Key to U.S. chemical industry recovery is access to new supplies of natural gas from previously untapped shale deposits, ACC says; trade group expects gradual improvement in 2012, stronger recovery in 2013

WASHINGTON , December 13, 2011 (press release) – Shale Gas Production, Emerging Markets Key to U.S. Competitiveness and Exports

Despite a slowdown in America’s economic recovery, the outlook for the U.S. chemicals manufacturing industry is more encouraging. According to the American Chemistry Council’s (ACC) 2011 Year-End Situation and Outlook published today, gradual improvement will occur in 2012, before a stronger recovery takes hold in 2013. Most major end-use markets for chemistry have recovered in the United States, helping to maintain the $720 billion industry’s contribution to 26 percent of U.S. Gross Domestic Product (GDP).

Key to the domestic chemical industry recovery is access to vast, new supplies of natural gas from previously untapped shale deposits. After years of high and volatile natural gas prices, the new economics of shale gas are creating a competitive advantage for U.S. manufacturers, leading to greater investment, job creation and industry growth.

“For the first time, America’s economic outlook indicates a two-speed manufacturing recovery. Most major end-use markets for chemistry in the United States have recovered, though growth has slowed for overall U.S. manufacturing,” said Cal Dooley, ACC president and CEO. Dooley also noted that while developed nations, constrained by debt and tighter fiscal policies, are likely to expand chemistry production only moderately, output from emerging markets will increase more rapidly.

“The shale gas production boom is moderating natural gas prices and creating more stable supplies, which has allowed U.S. chemical manufacturers to become more competitive with producers abroad,” Dooley added.

The Shale Gas Revolution

Ethane, a natural gas liquid derived from shale gas, is used as a feedstock by American chemical companies. Affordable natural gas and ethane give U.S. manufacturers an advantage over global competitors that use a more expensive, oil-based feedstock. Historically, an oil to natural gas price ratio of 6:1 or higher increases the global competitiveness of Gulf Coast-based petrochemicals and derivatives such as plastic resins. For the last several years this ratio has been above 7:1, but more recently the high ratio of oil to natural gas prices has been over 25:1, helping to spur capital investment in North America. An earlier ACC study projected domestic petrochemical investments of approximately $16 billion related to reasonable increases in ethane supplies. Looking at the broader chemical industry, capital investment is expected to exceed $25 billion, further fueling economic and job growth. “To sustain the recovery’s momentum, we need sound economic, energy and environmental policies that will encourage the growth of America’s manufacturing sector,” Dooley said.

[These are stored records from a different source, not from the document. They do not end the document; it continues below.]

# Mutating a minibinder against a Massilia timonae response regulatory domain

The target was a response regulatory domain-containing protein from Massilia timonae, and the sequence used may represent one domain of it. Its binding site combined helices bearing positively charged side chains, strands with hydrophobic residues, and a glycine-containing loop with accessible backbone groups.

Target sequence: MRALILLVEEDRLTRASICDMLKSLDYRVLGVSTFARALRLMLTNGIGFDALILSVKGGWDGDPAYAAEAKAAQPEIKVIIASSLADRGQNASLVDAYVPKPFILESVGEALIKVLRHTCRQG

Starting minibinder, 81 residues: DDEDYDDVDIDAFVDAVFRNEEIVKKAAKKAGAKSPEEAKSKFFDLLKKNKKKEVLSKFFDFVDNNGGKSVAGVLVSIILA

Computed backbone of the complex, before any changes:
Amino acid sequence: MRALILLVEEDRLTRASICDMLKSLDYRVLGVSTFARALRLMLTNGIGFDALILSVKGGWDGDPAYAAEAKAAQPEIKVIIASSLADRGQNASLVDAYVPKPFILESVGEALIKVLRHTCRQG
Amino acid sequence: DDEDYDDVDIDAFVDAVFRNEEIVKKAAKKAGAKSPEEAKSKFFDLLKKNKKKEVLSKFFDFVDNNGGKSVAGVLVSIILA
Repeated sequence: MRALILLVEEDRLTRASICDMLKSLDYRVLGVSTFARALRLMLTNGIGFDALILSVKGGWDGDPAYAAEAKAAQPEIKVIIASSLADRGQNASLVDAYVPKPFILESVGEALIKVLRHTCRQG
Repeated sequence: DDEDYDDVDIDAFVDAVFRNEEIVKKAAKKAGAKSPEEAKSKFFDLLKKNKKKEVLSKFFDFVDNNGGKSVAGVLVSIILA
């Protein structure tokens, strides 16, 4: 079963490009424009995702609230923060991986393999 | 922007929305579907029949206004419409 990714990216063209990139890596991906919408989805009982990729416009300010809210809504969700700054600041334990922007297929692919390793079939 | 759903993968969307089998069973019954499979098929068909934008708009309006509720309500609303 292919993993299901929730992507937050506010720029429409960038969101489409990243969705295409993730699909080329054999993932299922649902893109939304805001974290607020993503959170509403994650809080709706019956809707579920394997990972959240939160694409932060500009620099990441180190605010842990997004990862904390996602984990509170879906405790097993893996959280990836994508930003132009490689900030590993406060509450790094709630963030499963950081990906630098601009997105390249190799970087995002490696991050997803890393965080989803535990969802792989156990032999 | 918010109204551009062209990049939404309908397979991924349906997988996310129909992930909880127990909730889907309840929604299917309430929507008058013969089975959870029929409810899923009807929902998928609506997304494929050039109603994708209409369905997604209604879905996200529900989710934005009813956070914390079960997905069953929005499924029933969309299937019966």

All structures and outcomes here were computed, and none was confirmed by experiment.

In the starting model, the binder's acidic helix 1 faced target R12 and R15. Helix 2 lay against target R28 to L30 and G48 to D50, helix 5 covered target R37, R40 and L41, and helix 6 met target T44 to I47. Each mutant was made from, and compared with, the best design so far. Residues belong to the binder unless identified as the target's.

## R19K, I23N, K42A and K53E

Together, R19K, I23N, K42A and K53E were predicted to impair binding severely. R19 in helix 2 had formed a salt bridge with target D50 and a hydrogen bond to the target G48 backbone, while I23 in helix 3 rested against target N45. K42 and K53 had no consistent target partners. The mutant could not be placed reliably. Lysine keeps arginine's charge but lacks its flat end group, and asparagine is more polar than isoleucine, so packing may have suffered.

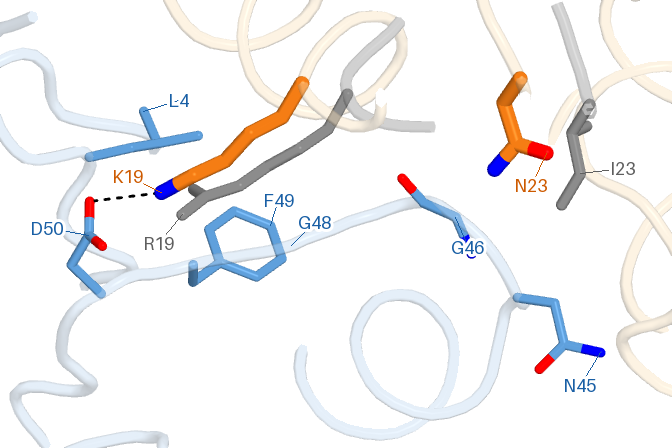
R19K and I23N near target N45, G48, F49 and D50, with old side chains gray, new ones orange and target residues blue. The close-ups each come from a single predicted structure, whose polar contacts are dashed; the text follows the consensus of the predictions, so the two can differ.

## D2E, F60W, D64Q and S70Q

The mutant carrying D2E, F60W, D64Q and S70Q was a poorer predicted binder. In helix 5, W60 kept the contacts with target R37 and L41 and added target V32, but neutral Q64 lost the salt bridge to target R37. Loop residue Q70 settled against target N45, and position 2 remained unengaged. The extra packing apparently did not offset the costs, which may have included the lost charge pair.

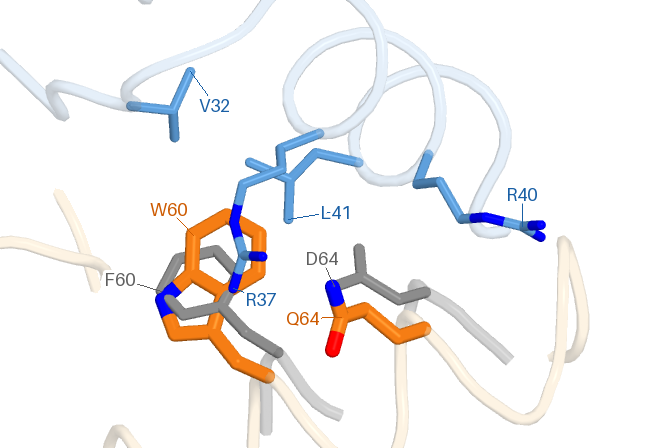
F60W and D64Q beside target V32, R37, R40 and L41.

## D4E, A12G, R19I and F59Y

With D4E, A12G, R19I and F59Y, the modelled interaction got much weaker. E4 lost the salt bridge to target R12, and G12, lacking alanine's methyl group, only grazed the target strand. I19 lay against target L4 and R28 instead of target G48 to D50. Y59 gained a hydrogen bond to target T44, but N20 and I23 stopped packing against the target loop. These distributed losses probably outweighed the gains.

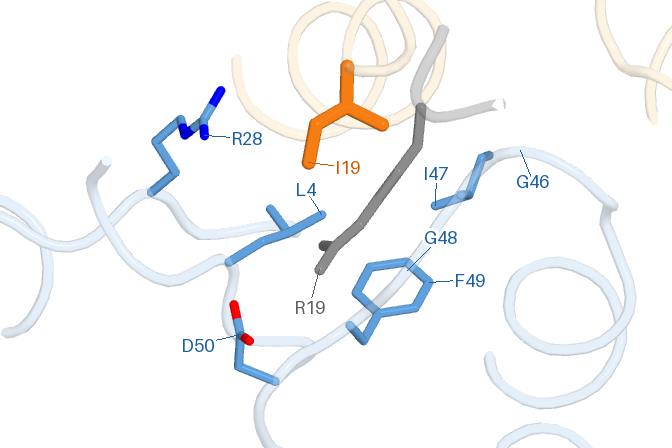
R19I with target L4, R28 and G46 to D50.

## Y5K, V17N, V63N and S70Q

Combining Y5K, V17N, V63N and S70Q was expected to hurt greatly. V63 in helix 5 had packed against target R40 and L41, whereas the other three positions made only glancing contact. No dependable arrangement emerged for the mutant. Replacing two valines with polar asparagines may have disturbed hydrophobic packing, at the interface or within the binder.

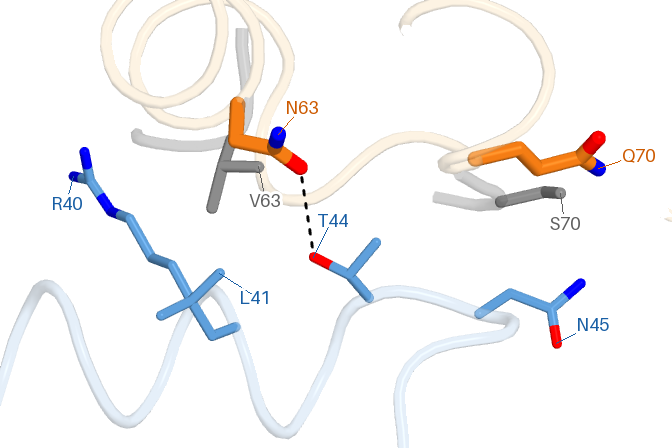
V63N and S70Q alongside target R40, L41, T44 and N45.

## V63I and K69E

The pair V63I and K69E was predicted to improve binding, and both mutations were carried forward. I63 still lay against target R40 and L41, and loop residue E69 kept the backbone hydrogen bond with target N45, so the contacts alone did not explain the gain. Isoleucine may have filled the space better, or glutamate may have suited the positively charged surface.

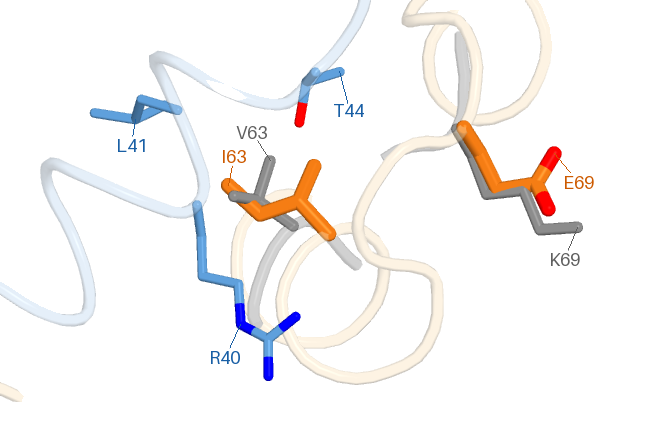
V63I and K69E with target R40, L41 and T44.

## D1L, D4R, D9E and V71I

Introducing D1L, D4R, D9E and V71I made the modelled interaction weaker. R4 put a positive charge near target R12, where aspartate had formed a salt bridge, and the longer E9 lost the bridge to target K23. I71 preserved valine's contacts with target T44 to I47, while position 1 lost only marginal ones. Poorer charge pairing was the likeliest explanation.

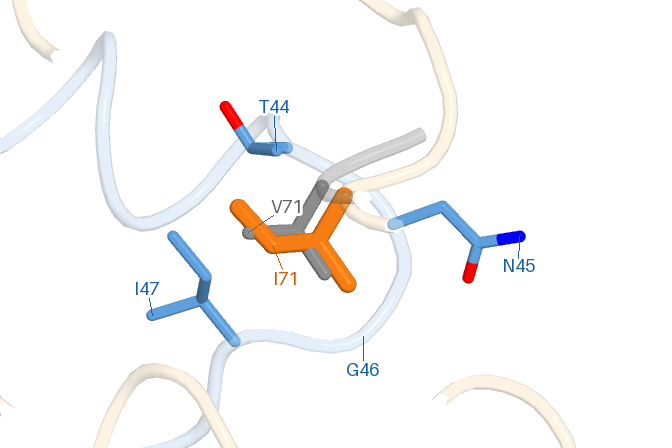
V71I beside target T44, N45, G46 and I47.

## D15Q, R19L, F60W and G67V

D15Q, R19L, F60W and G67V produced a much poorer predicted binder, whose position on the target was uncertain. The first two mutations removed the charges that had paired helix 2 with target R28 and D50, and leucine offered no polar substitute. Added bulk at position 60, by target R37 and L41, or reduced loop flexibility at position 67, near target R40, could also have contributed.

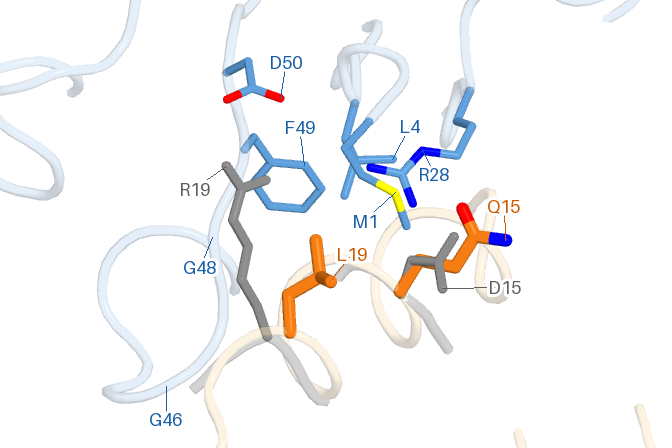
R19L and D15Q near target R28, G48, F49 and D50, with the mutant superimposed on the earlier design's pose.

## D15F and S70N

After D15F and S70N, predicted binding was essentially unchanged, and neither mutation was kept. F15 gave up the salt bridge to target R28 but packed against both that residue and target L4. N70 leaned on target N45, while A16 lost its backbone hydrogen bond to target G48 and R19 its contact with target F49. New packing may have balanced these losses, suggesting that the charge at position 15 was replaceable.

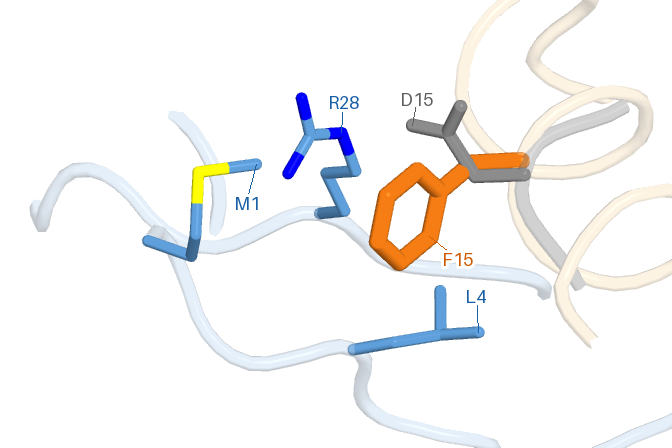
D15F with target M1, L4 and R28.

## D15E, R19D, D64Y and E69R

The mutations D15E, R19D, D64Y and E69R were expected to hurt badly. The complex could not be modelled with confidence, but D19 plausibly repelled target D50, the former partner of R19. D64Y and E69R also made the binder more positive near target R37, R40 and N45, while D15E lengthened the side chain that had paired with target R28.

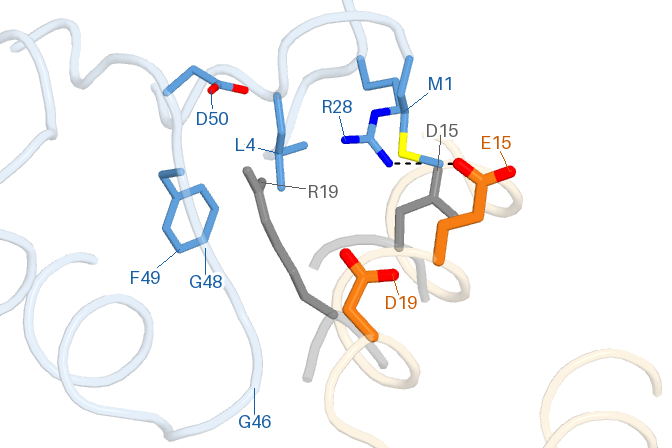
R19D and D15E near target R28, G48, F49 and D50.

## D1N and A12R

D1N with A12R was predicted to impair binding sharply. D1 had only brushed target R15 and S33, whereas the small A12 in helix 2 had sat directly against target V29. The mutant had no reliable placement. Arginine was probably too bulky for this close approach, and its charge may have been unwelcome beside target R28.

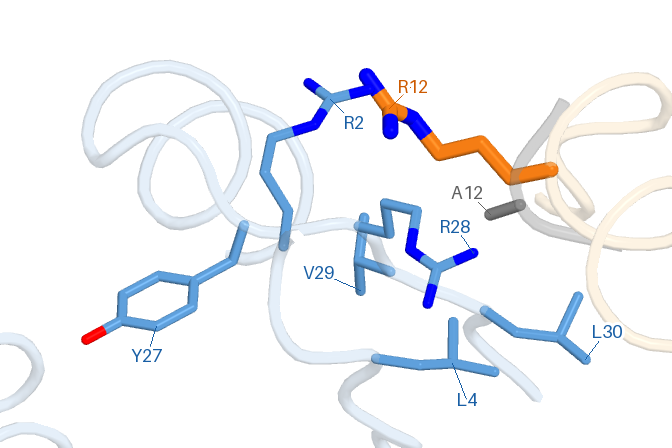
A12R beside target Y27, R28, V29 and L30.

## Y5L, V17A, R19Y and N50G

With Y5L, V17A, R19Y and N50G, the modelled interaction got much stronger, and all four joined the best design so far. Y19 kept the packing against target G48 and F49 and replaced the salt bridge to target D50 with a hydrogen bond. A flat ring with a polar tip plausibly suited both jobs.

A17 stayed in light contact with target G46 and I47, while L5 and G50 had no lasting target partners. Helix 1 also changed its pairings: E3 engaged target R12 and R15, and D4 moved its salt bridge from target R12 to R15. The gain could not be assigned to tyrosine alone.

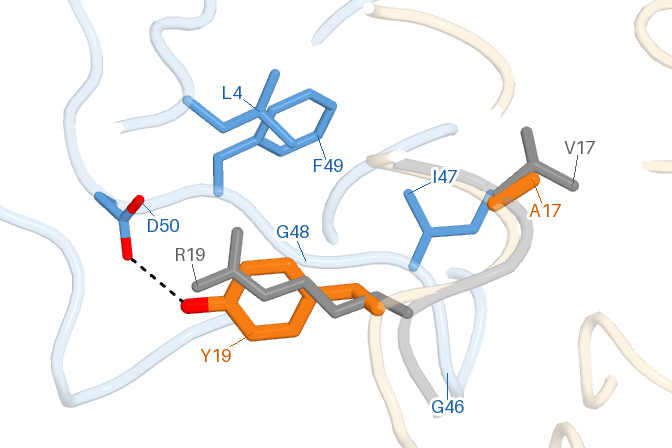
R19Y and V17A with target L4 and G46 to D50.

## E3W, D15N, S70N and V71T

Emergence of a Two-Speed Manufacturing Sector

Despite the subdued year, most major end-use markets for chemistry have recovered in the United States, especially those tied to export markets and business investment. The boom in oil and gas is creating both demand-side (e.g., pipe mills, oilfield machinery) and supply-side (e.g., chemicals, fertilizers, direct iron reduction) opportunities and this is likely to continue. There is also strength in light vehicles and aircraft, a recovery in construction materials, and industries involved with business investment (iron and steel, foundries, computers, etc.) are still strong. In contrast, growth lags in a number of industries including textiles, paper and printing, indicating the emergence of a two-speed manufacturing sector, with about one-half of industries soft and others doing well.